When the combination got possession of the pipe line to Buffalo, which others had built in spite of every obstacle it could interpose, it raised the rates of pipeage to 25 cents a barrel from 10 cents,[224] and as happened in Pennsylvania in 1885, the railroads to Buffalo in 1882 raised their rates simultaneously with the pipe line. Pittsburg had the same experience. When its independent pipe line was "united and systemized" by being torn up and converted into "old iron," as the Vice-President of the Pennsylvania Railroad had told its projectors it would be, the rates of transportation for oil went up.[225] The same thing happened at Cleveland. At the rate at which the Lake Shore road carries oil from Cleveland to Chicago--357 miles for 38 cents a barrel--it should charge less than 15 cents for the 140 miles between Oil City and Cleveland; but as late as 1888 it charged 25 cents. Why? The effect of the railroad charge is that little oil comes by rail to Cleveland from the oil regions; it goes by the pipe line of those whom the Lake Shore has been "protecting" ever since the South Improvement contract of 1872. There have been 3,000,000 barrels of this business yearly.

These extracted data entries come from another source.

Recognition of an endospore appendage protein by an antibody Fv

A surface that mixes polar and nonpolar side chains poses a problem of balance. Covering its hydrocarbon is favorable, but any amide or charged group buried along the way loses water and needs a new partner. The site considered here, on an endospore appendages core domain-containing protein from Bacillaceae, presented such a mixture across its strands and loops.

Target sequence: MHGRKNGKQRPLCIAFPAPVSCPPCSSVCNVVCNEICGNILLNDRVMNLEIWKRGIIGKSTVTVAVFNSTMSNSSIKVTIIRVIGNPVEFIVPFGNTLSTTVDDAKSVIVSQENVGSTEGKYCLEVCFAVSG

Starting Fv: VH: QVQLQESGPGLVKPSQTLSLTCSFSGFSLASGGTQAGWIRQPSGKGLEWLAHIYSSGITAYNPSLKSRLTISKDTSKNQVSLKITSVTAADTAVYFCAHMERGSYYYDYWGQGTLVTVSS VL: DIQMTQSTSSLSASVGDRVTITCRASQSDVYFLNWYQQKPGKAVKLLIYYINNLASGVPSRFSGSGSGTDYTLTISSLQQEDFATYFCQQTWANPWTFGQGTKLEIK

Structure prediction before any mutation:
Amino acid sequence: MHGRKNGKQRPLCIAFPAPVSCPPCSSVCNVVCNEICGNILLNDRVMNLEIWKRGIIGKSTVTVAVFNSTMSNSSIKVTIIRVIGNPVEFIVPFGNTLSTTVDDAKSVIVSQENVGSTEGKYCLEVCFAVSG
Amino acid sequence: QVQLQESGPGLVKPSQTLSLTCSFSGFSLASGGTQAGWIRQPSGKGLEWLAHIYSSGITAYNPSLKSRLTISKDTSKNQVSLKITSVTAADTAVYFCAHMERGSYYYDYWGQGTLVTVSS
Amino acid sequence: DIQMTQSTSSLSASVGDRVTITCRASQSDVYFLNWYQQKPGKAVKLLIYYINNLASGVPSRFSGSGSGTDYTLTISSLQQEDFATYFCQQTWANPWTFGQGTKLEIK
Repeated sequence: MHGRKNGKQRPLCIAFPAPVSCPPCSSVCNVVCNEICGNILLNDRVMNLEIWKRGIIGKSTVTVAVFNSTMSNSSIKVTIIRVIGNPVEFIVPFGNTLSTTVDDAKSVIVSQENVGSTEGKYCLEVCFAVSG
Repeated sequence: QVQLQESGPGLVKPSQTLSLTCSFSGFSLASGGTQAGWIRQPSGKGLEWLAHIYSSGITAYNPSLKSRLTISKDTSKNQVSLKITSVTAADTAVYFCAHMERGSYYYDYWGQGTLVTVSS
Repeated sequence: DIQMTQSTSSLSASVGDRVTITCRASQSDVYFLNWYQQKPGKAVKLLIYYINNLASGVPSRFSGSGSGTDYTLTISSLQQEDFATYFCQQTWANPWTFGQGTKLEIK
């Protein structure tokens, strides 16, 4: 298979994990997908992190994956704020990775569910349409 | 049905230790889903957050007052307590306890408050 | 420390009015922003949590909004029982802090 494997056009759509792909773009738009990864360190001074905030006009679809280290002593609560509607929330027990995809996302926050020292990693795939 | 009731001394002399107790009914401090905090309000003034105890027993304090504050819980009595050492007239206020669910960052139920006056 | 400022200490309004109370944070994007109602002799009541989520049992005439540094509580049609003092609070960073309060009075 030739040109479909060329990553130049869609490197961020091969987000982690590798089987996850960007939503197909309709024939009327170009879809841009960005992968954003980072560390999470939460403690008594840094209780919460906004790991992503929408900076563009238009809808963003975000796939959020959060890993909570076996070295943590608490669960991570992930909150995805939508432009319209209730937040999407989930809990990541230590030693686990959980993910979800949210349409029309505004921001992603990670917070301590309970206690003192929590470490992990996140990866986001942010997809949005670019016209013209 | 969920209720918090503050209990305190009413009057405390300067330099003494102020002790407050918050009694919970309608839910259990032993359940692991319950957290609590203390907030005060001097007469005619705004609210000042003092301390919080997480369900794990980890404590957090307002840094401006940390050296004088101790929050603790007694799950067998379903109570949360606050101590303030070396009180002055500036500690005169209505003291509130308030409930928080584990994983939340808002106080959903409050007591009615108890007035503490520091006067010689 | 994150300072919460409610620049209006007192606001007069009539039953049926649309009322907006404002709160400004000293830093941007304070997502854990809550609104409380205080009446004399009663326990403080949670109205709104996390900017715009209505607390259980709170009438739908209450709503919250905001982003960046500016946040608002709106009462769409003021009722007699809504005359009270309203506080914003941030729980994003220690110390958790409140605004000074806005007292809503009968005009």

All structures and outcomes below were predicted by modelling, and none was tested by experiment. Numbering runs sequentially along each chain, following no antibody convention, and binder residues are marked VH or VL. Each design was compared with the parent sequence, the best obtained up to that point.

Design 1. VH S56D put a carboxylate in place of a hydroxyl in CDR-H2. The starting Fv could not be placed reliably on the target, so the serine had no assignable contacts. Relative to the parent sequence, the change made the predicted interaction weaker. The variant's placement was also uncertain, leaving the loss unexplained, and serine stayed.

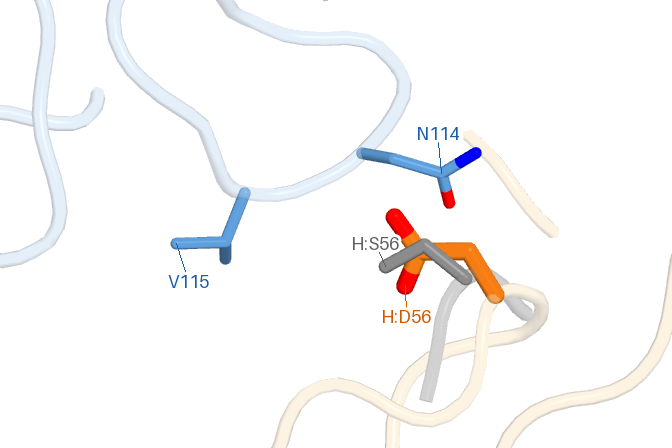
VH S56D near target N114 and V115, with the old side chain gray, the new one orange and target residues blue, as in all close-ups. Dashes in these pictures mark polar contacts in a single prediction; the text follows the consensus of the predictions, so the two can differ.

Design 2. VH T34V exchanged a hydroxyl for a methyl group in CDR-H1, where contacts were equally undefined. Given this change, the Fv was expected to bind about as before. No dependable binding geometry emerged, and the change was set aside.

The railroad officials exercise their powers to drive traffic from the railroad to a competing line. Why? We can see why the combination, which, by the possession of this pipe line, is a competitor of the Lake Shore, should desire such an arrangement; but it exists by the act of the Lake Shore Railroad. Why? The theories of self-interest would lead one to expect that the stockholders of the road would find out why.[226]

The pipe lines are the largest single item in the property of the oil combination. Here its control has been the most complete; and here the reduction of price has been least. This is a telltale fact, soon told and soon understood.